Search the records for the word "minibinder" and copy each line in which it appears.

*Supplied records:*

####

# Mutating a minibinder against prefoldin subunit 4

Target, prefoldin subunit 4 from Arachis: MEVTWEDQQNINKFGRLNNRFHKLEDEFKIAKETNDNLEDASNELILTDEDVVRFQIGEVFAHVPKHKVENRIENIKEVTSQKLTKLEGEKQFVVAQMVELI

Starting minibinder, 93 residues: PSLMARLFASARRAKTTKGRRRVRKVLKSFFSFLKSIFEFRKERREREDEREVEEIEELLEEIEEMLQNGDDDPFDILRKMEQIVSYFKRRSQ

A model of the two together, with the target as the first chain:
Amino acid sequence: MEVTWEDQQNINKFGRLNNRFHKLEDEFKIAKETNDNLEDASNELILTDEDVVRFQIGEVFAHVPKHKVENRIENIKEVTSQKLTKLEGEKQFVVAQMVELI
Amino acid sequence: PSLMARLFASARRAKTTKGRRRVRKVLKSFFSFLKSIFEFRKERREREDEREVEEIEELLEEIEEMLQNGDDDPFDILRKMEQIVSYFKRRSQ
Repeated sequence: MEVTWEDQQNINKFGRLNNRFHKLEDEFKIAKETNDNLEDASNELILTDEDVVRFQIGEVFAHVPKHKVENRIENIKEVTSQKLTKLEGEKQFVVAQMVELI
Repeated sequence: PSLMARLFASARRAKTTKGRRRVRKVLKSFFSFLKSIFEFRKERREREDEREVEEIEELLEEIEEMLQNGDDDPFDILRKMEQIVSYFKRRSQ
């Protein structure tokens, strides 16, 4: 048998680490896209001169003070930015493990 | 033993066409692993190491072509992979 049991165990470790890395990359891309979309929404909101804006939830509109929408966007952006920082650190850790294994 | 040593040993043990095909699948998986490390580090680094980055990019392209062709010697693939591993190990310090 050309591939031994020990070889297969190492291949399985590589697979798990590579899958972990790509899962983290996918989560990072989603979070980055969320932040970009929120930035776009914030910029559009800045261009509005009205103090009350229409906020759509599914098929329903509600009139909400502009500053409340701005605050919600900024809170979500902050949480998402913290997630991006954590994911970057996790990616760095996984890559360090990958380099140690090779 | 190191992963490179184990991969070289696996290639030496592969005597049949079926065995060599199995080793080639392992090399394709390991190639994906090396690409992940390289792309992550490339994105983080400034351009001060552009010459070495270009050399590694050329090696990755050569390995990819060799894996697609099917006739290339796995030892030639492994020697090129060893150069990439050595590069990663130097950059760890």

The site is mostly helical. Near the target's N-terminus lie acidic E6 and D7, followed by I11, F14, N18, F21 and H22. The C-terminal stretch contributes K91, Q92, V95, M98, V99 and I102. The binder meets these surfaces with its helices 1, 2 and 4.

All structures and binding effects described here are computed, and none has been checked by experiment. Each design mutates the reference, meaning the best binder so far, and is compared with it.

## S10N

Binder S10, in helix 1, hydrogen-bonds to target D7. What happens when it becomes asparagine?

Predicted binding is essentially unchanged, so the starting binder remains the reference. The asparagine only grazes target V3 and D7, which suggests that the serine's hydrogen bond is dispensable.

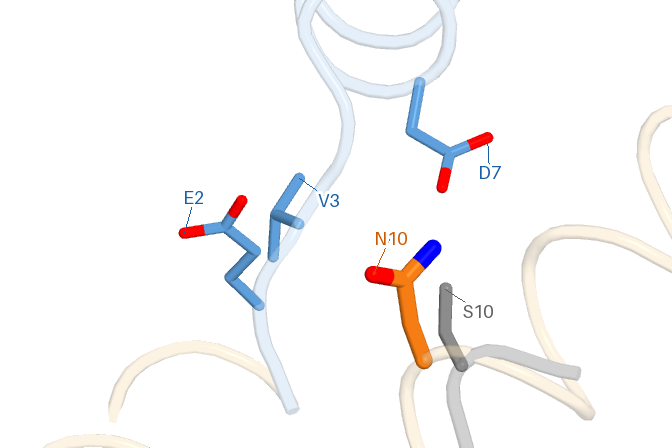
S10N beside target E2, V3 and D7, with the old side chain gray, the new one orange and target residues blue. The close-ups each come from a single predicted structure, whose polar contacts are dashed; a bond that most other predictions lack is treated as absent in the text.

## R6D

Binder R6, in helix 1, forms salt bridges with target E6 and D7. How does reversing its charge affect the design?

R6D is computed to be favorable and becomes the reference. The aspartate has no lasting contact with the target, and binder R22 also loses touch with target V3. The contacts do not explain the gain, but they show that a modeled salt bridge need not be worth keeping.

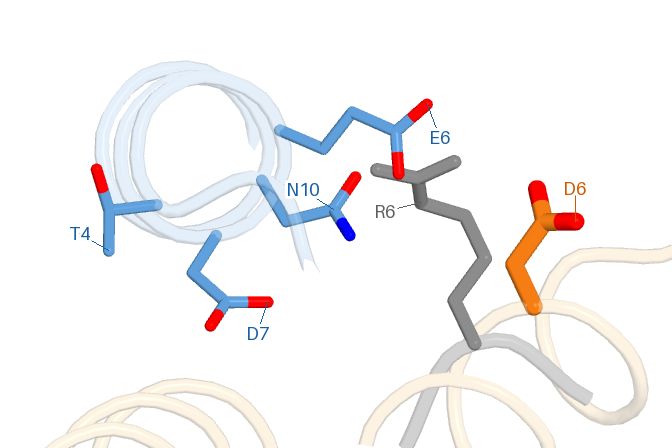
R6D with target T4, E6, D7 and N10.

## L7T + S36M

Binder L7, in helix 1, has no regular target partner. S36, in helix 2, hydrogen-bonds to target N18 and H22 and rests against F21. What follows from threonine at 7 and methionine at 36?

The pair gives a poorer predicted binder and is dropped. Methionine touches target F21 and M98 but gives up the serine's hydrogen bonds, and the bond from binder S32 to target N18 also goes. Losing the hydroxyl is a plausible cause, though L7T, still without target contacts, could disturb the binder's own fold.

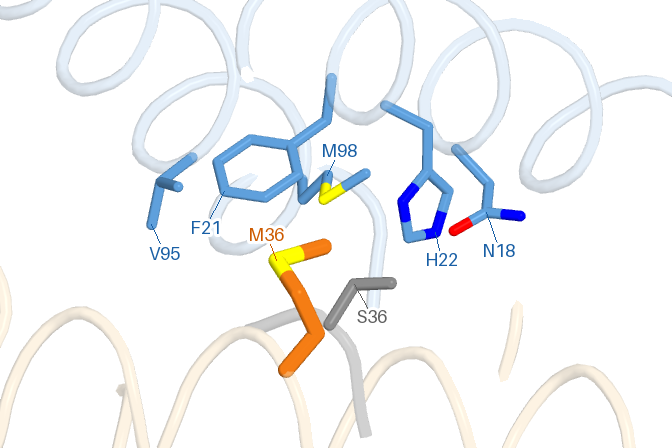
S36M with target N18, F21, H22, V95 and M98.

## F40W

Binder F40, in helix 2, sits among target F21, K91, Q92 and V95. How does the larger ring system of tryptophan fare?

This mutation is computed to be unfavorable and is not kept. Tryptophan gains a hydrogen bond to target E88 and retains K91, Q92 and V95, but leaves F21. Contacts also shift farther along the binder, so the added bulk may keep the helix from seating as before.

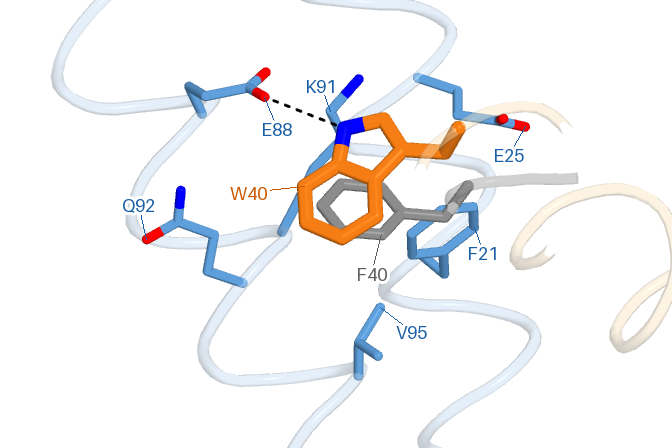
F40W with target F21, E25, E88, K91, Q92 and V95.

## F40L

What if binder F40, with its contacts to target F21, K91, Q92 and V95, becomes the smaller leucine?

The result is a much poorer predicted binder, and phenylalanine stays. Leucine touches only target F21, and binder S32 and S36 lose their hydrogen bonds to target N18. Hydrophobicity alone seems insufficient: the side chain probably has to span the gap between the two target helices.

####

*Reply:*
# Mutating a minibinder against prefoldin subunit 4
Starting minibinder, 93 residues: PSLMARLFASARRAKTTKGRRRVRKVLKSFFSFLKSIFEFRKERREREDEREVEEIEELLEEIEEMLQNGDDDPFDILRKMEQIVSYFKRRSQ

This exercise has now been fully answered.